File systems use directories to organize files within a storage device such as a hard disk drive or solid state drive. System files may be located in one directory, while user files may be stored in another. Hierarchical file systems that include directories are Linux, MS-DOS, OS/2, and Unix. It’s worth noting that in a GUI such as Microsoft Windows, directories are known as folders.
By storing specific types of files in a folder, information can be easily accessed. Programs can be stored in a directory as well. When a program is installed, its files are stored in a directory that contains subdirectories with many files related to the program. Because of the directory, files are less likely to get overwritten, modified, or deleted by other programs.
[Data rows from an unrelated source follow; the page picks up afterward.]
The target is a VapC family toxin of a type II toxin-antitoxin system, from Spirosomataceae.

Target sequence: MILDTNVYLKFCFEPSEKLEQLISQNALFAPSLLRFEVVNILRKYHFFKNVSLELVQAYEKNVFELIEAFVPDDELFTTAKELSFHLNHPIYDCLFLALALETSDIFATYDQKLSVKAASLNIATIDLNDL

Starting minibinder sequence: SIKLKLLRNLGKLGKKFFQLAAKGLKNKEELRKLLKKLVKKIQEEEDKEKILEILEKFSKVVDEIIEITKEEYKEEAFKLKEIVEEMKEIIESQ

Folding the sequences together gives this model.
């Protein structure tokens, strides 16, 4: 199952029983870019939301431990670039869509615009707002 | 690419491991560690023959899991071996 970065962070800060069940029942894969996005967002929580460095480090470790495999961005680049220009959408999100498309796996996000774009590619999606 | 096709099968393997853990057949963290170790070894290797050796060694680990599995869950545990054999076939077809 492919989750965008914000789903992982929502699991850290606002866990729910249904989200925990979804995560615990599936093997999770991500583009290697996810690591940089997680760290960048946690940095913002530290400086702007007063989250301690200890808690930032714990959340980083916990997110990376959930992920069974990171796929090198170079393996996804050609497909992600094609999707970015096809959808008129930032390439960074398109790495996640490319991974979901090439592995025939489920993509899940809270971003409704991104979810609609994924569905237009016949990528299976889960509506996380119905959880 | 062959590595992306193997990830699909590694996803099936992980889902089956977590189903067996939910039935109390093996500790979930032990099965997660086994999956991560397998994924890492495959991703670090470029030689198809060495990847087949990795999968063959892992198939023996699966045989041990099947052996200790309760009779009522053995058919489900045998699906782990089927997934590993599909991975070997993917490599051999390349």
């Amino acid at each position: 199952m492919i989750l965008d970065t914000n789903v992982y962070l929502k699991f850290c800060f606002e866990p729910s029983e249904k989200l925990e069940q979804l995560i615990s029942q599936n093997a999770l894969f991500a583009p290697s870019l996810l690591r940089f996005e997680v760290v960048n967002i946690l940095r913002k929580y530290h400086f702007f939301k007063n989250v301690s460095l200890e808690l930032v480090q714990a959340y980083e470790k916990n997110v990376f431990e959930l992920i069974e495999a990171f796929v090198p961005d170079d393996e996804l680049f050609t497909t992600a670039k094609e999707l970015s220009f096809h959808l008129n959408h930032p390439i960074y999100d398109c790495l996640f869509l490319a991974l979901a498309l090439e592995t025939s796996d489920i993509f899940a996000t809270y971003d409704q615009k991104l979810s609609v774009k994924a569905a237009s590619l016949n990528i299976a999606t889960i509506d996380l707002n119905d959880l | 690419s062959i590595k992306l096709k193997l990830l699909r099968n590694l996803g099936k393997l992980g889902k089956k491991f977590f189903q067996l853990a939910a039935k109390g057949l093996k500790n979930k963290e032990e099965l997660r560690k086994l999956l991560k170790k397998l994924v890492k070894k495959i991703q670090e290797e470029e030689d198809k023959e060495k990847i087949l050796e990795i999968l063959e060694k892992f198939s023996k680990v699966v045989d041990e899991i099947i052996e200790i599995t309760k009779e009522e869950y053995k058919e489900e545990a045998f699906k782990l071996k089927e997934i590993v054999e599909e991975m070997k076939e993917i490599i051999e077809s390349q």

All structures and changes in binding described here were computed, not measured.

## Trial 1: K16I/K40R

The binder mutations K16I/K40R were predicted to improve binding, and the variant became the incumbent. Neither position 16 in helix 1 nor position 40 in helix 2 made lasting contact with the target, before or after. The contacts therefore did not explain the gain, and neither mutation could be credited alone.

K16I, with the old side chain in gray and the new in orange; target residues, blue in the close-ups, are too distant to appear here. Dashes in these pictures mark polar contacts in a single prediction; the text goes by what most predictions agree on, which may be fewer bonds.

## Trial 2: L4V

To access a file within a directory, the names of all directories above it may need to be specified. To do this, a path will need to be specified. A path specifies a unique location by following the directory tree hierarchy expressed in a string of characters in which path components represent each directory. The delimiting character is most commonly a slash or a colon. With DOS and Windows the root directory is a backslash (). With Linux and Unix systems, the root directory is a forward slash (/).